Someone recently remarked in a Facebook group for people with service dogs that she likes it when people tell her she doesn't look disabled. They will ask her if she is training her service dog, and when she says no, he is her service dog, they seem surprised and say that she doesn't look disabled. I have the same experience of people asking if I am training Isaac and sometimes they tell me I don't look disabled, but I don't like it.
She said it makes her feel good because she doesn't want to look disabled.
It's not that I want to look disabled, exactly. What does "disabled" look like, anyway? But I am disabled. I want to look like me. I want to look like myself. I want to look like who I am.
But beyond that. What's wrong with looking disabled? I think people don't want to "look disabled," whatever that means, because they think looking disabled as well as being disabled are "bad" things. People sometimes say "you don't look disabled" like it's a compliment, not only because they think "looking disabled" would be a bad thing and therefore an insult, they think being disabled is a bad thing.

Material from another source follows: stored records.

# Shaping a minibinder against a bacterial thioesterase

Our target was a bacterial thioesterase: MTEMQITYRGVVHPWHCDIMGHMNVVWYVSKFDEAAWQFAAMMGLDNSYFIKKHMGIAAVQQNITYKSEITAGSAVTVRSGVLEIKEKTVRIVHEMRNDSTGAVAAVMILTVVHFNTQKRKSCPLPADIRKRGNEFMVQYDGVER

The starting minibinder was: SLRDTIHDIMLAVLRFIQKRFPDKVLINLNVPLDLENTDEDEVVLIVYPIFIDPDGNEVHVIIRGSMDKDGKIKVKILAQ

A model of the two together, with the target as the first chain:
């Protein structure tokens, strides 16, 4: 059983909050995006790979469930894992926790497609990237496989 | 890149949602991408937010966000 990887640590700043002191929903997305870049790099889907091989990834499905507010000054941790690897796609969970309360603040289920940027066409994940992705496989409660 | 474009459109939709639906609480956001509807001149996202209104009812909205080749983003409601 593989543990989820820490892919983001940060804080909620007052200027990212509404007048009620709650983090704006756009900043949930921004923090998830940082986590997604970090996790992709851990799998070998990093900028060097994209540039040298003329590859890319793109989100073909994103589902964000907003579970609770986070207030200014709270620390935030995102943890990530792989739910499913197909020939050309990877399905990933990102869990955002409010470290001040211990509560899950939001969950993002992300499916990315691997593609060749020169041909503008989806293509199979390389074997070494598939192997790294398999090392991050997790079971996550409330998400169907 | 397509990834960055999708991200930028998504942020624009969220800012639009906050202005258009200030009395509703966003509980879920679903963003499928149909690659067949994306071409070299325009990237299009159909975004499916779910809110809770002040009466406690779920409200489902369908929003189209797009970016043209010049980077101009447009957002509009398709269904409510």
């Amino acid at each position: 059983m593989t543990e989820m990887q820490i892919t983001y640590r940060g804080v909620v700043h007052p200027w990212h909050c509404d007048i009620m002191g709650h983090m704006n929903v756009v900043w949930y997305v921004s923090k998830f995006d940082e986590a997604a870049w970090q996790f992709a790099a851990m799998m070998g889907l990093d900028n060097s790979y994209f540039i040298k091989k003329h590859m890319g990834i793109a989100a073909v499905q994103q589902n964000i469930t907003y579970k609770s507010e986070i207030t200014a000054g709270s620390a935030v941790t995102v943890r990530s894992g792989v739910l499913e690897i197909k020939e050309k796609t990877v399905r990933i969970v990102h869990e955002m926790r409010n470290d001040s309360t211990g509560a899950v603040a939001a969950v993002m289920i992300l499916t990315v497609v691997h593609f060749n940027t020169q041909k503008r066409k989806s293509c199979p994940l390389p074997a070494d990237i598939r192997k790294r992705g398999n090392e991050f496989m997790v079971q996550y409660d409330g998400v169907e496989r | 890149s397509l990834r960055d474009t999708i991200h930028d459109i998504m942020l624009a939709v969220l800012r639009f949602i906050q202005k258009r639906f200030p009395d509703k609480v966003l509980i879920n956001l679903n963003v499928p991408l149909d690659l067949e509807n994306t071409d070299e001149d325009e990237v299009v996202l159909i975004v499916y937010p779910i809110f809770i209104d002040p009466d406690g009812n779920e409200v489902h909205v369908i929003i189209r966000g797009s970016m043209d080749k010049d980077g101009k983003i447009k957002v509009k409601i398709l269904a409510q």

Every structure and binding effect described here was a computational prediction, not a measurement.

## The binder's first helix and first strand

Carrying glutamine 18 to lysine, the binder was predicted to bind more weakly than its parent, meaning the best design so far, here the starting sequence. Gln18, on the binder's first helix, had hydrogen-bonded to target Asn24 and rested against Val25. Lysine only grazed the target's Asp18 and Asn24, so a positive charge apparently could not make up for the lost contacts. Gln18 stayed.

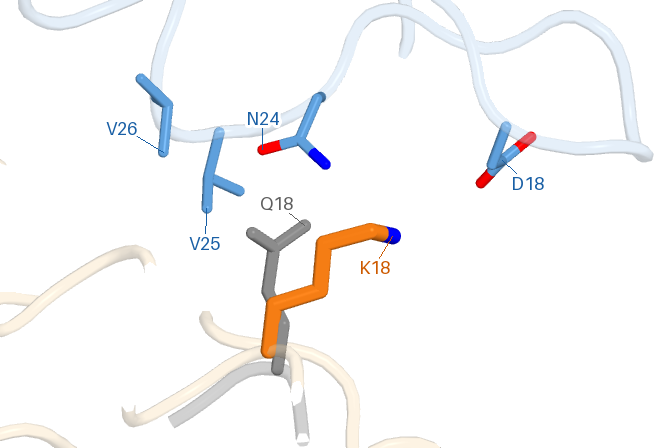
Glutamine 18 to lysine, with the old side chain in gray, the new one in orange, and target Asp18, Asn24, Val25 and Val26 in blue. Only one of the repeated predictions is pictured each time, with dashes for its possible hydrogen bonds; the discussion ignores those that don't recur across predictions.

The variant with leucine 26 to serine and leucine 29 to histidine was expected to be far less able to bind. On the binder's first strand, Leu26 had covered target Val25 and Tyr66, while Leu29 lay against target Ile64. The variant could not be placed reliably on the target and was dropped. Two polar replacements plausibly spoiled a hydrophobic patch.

But I don't think it's a bad thing to be disabled. Sometimes it's a hard thing. A challenging thing. A frustrating thing. But none of that means it's a bad thing to be. And it's not hard or challenging or frustrating all the time, and a lot of the challenges and frustrations come not from the actual disability but from the society in which we live, which is not very accessible or welcoming.
I don't mind if people know I am disabled. And maybe that's what "looking disabled" is all about. If you "look disabled," people will know.
Anyway. Maybe I don't look disabled. But I am. And it's not a compliment to tell me I don't look like it.